日本政府観光局によると、2023年12月の訪日外客数は273万人で、19年を上回る数字となった。24年1月17日に観光庁が公表した、23年における訪日客の旅行消費額は5兆2923億円と過去最高を達成するなど、インバウンド消費は好調な数字を維持している。

 コロナ禍で減少したインバウンドが戻りつつある中、訪日外国人向けの体験型観光サービスとして、昭和の時代を再現した「日本の田舎の学校体験」が23年11月に千葉県君津市でスタートした。

 サービスを提供するのは、運動会の企画・運営と、廃校キャンプ場を運営する「運動会屋」(東京都渋谷区代)だ。「日本の田舎の学校体験」は、同社が管理する廃校キャンプ場「CAMPiece君津」(千葉県君津市)で提供している。

●訪日外国人向け「日本の田舎の学校体験」とは

 「日本の田舎の学校体験」は、当時の面影をそのまま残した廃校を活用している。参加者は学ランとセーラー服に着替え、担当教師による授業を受ける。教師役には、プロの役者を起用することでエンターテインメント性を高めた。

 本サービスは日本人向けにも提供するが、授業はすべて英語で行う。参加人数は30人までを上限とし、最小3人から開催可能とした。料金は、大人(13〜60歳)が3万円、子供(6〜12歳)が1万円。

 朝のホームルーム、日直、書道や歴史の授業、給食、運動会、最後は卒業証書が授与されるなど、日本の生徒が経験する学校生活を擬似体験できるほか、オプションとして校庭でのキャンプ泊と温泉旅館への宿泊も可能とした。給食も昭和の学校で定番だったメニューを再現した。

 運動会屋は22年に廃校利活用事業者として選定され、当初は地域活性化のための運動会やキャンプ事業を提供していたというが、なぜ学校体験サービスに至ったのか。

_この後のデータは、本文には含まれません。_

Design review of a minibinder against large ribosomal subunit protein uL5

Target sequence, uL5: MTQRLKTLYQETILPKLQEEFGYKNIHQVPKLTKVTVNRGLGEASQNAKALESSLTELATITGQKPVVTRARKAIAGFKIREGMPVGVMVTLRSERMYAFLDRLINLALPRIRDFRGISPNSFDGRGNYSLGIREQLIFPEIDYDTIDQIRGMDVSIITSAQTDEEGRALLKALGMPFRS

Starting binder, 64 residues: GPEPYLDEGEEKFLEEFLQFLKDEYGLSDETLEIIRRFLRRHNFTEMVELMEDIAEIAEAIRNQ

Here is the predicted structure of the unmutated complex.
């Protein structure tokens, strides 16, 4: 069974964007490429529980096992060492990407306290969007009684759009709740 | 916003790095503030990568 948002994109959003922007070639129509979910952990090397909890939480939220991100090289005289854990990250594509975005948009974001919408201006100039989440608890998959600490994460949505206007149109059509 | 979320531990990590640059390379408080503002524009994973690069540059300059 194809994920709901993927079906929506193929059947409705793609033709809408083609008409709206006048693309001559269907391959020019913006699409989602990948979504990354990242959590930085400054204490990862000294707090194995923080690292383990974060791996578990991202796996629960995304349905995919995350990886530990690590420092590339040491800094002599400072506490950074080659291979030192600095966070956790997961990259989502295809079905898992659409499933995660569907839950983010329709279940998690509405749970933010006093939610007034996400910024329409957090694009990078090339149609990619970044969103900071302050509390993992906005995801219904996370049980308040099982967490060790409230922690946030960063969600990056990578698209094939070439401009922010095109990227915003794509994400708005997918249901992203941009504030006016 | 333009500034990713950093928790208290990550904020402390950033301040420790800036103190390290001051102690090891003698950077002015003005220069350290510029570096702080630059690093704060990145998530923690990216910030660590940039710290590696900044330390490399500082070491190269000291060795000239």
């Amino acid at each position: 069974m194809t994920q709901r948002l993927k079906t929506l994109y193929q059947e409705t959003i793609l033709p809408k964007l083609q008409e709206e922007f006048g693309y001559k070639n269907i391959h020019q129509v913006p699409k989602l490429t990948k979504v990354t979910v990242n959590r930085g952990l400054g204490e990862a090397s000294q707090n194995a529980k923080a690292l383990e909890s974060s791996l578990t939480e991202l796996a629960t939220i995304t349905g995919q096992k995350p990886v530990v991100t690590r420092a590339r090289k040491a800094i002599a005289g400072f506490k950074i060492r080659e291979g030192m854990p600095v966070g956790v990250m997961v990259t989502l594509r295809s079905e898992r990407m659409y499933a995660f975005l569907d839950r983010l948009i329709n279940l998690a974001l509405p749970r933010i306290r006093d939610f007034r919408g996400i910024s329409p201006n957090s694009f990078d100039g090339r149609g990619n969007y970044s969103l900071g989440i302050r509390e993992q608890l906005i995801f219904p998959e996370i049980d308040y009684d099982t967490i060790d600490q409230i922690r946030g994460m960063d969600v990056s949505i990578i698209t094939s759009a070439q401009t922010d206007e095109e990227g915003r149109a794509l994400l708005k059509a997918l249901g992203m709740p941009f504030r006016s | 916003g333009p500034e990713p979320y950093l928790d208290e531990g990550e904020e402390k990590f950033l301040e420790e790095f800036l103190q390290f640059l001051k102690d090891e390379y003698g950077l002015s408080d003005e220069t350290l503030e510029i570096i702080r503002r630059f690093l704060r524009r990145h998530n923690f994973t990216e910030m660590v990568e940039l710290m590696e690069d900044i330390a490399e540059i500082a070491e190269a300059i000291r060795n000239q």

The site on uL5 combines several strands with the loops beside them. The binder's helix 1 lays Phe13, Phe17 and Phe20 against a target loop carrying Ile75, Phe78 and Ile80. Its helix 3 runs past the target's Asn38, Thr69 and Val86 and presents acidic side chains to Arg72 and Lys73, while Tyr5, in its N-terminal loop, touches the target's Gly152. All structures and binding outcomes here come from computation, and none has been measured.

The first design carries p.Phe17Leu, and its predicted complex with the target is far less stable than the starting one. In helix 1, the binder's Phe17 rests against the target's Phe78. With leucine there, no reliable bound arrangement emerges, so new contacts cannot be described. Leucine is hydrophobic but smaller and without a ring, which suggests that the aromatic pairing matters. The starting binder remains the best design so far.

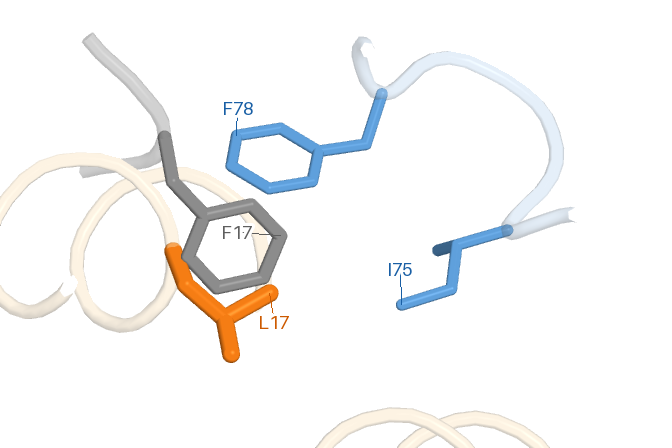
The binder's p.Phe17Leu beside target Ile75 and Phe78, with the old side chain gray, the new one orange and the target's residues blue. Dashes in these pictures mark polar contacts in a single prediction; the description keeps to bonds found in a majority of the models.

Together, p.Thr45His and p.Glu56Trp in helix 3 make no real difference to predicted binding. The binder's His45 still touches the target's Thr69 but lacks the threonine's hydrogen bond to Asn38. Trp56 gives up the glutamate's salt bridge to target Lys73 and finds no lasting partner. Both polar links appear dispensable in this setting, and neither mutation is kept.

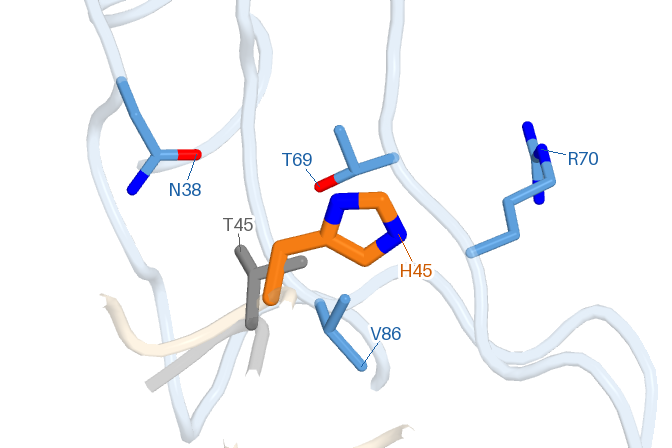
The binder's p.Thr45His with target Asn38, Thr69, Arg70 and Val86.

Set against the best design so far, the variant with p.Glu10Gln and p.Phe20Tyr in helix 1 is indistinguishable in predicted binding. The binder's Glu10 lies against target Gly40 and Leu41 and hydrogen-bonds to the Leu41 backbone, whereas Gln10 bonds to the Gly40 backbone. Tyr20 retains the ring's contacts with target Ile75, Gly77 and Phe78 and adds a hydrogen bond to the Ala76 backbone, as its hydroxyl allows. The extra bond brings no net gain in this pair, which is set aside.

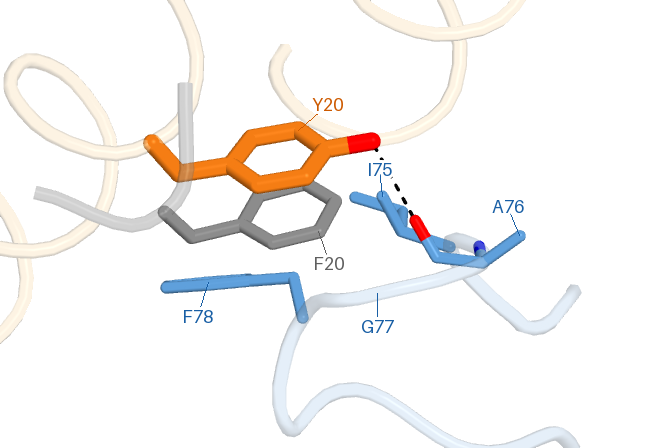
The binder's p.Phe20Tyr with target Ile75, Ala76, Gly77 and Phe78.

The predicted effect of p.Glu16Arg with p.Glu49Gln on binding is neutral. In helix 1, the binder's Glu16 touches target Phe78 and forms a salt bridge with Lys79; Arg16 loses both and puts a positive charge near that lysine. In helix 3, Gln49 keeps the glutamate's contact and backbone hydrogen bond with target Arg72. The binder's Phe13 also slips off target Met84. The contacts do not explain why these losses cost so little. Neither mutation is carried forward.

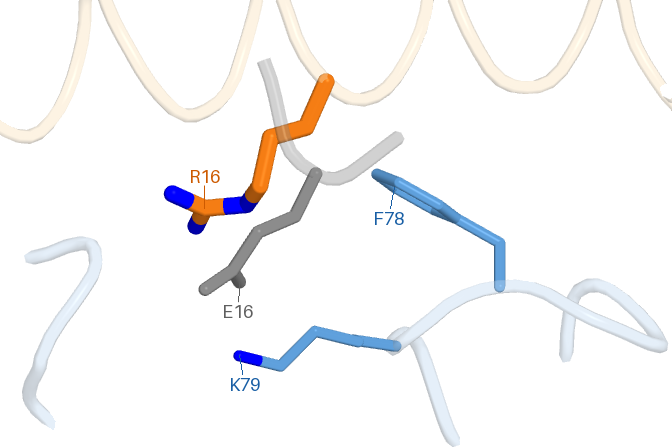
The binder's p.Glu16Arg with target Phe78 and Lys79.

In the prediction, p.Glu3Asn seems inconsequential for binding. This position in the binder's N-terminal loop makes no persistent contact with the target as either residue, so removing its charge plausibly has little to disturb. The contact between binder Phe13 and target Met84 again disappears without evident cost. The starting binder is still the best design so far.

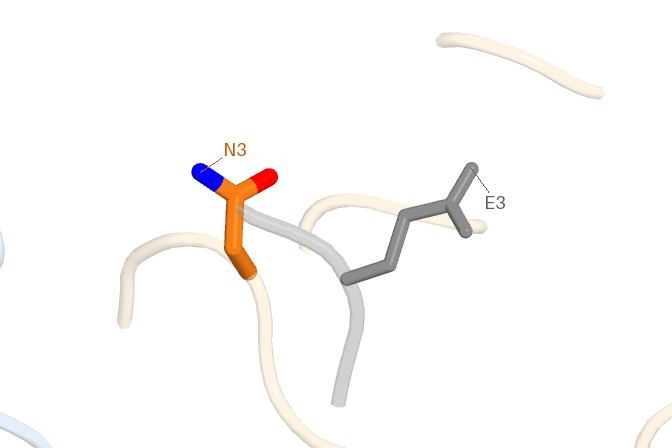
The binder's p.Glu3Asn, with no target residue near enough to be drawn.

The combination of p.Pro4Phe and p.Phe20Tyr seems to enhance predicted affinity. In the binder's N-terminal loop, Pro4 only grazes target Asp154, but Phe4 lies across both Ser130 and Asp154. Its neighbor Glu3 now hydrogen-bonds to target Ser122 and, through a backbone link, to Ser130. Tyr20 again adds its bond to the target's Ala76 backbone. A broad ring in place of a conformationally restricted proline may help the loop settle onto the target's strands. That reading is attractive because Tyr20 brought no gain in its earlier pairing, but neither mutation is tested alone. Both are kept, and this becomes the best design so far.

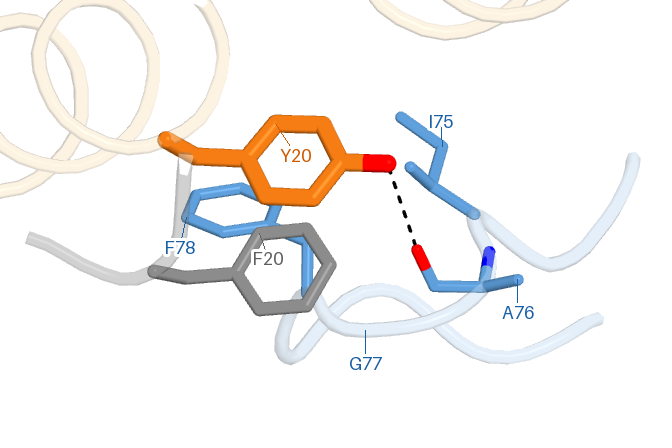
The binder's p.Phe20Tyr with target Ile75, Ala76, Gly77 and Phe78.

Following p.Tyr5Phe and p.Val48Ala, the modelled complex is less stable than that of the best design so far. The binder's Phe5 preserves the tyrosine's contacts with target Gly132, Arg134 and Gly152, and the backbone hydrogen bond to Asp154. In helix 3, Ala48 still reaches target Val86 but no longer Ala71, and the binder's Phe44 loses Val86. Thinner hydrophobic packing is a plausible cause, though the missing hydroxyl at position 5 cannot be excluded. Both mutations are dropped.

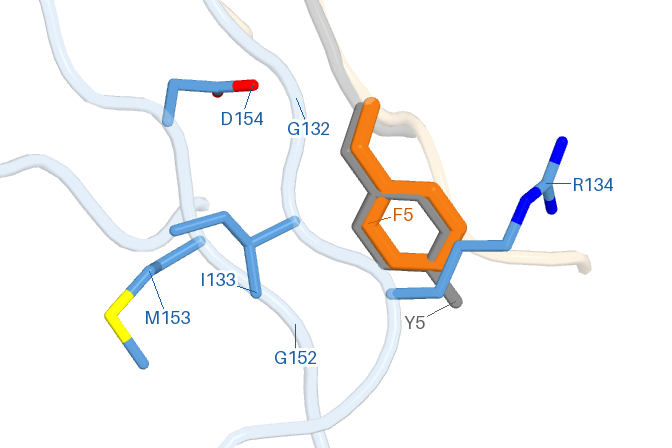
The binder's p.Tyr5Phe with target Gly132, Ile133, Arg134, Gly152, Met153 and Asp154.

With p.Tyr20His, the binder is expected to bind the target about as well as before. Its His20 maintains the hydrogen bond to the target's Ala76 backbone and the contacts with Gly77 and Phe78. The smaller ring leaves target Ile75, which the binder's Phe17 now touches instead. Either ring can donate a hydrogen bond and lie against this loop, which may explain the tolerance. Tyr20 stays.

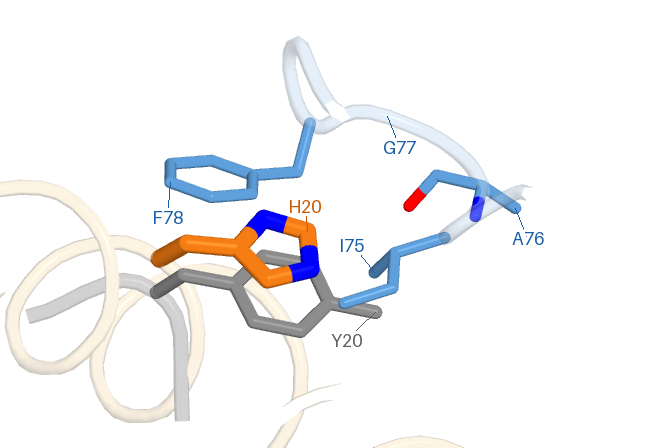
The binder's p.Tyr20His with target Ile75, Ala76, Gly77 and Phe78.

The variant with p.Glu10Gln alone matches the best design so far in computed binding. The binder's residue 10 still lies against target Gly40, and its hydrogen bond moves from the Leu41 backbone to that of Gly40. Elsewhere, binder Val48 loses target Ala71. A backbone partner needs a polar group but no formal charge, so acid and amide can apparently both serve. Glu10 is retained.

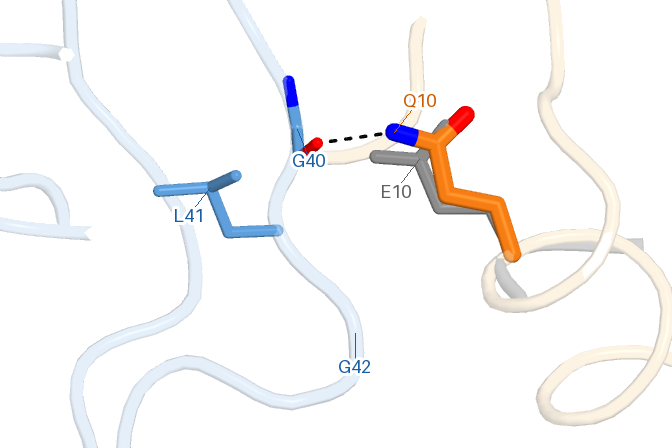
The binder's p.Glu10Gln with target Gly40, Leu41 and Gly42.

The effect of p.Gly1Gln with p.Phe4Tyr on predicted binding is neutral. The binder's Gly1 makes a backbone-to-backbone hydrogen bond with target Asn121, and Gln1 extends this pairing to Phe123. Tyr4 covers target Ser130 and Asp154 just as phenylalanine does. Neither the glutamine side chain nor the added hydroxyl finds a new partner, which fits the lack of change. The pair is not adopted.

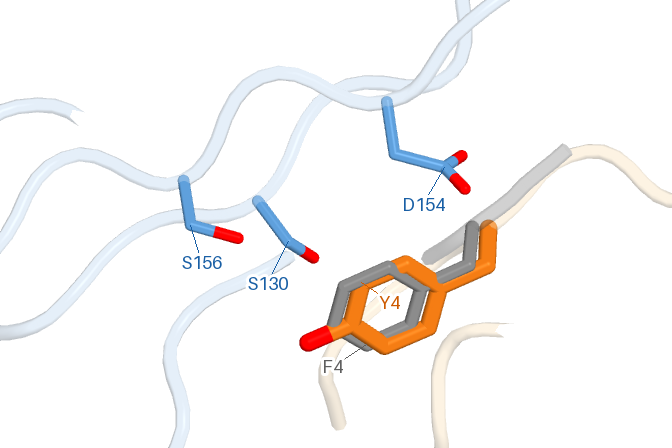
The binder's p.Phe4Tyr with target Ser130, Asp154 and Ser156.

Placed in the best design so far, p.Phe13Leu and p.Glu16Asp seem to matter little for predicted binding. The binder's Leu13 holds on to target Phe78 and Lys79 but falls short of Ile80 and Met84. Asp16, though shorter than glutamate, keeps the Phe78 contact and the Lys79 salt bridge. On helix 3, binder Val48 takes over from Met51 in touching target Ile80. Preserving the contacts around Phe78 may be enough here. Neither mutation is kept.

 背景には「日本文化を体験したい」という外国人のニーズの高さがあげられる。「主力事業である運動会の企画・運営を海外向けにも展開した中で、現地の人たちが喜んで参加する姿をこれまで数多く見てきた。日本独自の学校生活の体験も外国人には新鮮に映るのではないかと考えた」と、運動会屋の代表である米司隆明氏は話す。

●サービスの立ち上げで苦労したことは?

 本サービスの特徴は「昭和レトロな学校」を再現していること。現在、日本でもZ世代を中心に「昭和ブーム」が起きているが、トレンドを意図したわけではないという。「廃校なので最先端の設備がない。一方で、豊かな自然に囲まれた立地に加えて、自身も昭和世代であることから当時を再現するほうが環境を生かせると考えた」(米司氏)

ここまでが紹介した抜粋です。